CLICK HERE FOR FREE BLOG LAYOUTS, LINK BUTTONS AND MORE! »

Wednesday, December 8, 2010

birthday madness

baking on my birthday

before the red velvet brownies with GREEN cream cheese frosting on my rainny birthday

baking 6 months pregnant

my cupcake apron
a nice surprise to wake up from my awesome sister





 Delicioso!


cutest gift from my grandma <3 and whoa, look at that belly from the front!!


Monday, December 6, 2010

past half way....at six months



and then it was 6 months....

at six months i'm definitely, clearly, obviously pregnant. at my last dr appointment i had gained exactly 16 pounds and perfectly on track, although my jaw dropped and i was a little in shock. it's not so easy to gain back all the weight (and them some!) you worked so hard to get off and to keep it off. anyhow, im rocking my baby bump and when i go out, its obviously obvious there's a baby somewhere in there.

at six months i'm getting anxious. antsy. and anxiously antsy overwhelmed. there's so much to do and never enough time or energy to do it. and i know it'll only get harder to do things from here! (which contributes to the antsy anxiousness). i want everything to be ready for my bambino now, but i know i'll never really be ready. he'll just arrive and it'll just work itself out naturally.

at six months i'm beginning to doubt my abilities. with my anxious overwhelmedness, i'm starting to question me being able to do this, be a mom. before it was the whole giving birth that freaked me out. well, i dont think that will ever go away...but rather i'm learning to deal with it, reading articles, books, taking classes, being educated and trying to learn how to manage pain and anxiety with relaxing and finding my happy place. but now, it's the whole being a mom. having an actual baby to take care of, in addition to life, in addition to not loosing myself. i realize i wont loose myself, but sometimes it's so easy to loose yourself in the day to day of everything. work, chores, work, chores, chores, bills, etc etc. it took me until recently to balance my office job and myself, and i lost a bit of my art along the way.

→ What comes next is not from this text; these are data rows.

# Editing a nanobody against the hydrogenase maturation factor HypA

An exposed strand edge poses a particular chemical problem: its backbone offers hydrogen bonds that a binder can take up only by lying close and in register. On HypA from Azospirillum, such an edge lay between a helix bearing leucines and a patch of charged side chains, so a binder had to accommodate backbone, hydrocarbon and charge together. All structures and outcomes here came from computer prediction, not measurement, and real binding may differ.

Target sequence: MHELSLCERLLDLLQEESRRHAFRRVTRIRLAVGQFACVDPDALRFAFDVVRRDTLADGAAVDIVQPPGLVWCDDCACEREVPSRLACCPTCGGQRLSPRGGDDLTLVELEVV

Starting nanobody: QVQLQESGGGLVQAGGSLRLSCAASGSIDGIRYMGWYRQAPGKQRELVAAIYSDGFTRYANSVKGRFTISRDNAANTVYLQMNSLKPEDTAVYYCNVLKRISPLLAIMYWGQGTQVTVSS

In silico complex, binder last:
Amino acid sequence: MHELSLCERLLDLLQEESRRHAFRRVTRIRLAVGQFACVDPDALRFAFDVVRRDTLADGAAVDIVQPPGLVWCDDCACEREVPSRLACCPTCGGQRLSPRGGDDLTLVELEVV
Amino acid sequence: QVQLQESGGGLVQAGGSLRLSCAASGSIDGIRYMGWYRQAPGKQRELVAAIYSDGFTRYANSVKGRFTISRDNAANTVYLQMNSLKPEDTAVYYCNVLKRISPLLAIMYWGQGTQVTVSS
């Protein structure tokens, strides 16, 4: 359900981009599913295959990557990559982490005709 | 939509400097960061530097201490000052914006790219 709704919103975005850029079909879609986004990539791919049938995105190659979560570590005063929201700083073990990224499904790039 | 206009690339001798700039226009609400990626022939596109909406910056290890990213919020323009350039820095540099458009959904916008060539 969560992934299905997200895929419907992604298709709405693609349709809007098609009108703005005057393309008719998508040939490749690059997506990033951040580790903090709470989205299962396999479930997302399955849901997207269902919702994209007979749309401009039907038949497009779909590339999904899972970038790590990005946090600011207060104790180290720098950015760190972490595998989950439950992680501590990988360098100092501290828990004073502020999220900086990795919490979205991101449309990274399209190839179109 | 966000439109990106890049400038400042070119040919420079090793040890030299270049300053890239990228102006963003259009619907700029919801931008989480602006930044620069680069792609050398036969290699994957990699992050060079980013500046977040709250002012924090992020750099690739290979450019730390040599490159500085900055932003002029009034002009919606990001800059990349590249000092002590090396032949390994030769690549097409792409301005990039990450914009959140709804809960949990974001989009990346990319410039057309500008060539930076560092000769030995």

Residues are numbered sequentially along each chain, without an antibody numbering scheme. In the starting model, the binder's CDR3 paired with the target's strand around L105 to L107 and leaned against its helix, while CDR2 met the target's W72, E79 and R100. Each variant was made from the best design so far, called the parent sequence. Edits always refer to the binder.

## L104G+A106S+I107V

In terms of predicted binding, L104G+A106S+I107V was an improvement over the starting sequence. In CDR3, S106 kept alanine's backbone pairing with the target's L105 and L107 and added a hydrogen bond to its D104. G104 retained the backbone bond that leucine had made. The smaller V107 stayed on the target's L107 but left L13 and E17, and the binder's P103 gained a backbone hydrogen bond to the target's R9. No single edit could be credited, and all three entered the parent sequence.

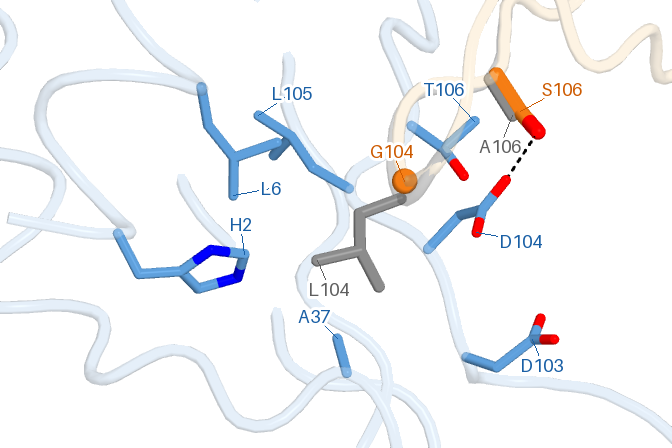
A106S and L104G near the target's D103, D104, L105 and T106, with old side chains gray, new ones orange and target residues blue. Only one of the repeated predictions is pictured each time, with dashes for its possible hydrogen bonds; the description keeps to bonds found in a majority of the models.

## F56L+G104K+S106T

at six months i'm crafting the stress away. at six months the crafts contribute to the anxious overwhelming antsyness. i've always crafted away my worries and gone into my happy place. at six months i craft and think to myself there are so many other things i should be doing to get ready for bambino. there's so much to do and i'm crafting. but i'm learning the balance between what needs to get done and what i need to do for my self and my own sanity.

at six months the hormones flare back up. my fingers swell at night and when its hot. i wake up and can't go back to sleep (though i found out its often because im hungry so i eat a small something and lay back down).at six months our bathroom is almost done. its harder to get in and out of the big truck without running boards or the tub for that matter. at six months bambino dances on my bladder and i feel him all the time, flip, kick, hiccup, hiccup, dance, dance, dance. i smell everything (in the tub i could smell instantly when hubby  brought in the christmas tree). at six months i've never been more in love with my husband. and happy. and reflective on all the things and roads it took us to get here. last night i framed some little collages of us over the years. he said "we've done so much together." at six months im tired. i want to nap at work. i look at baby stuff online, i write blogs, i ponder babies and wish i could just be home. at six months i do way more housework than i have in a long time, trying to prepare myself for his arrival.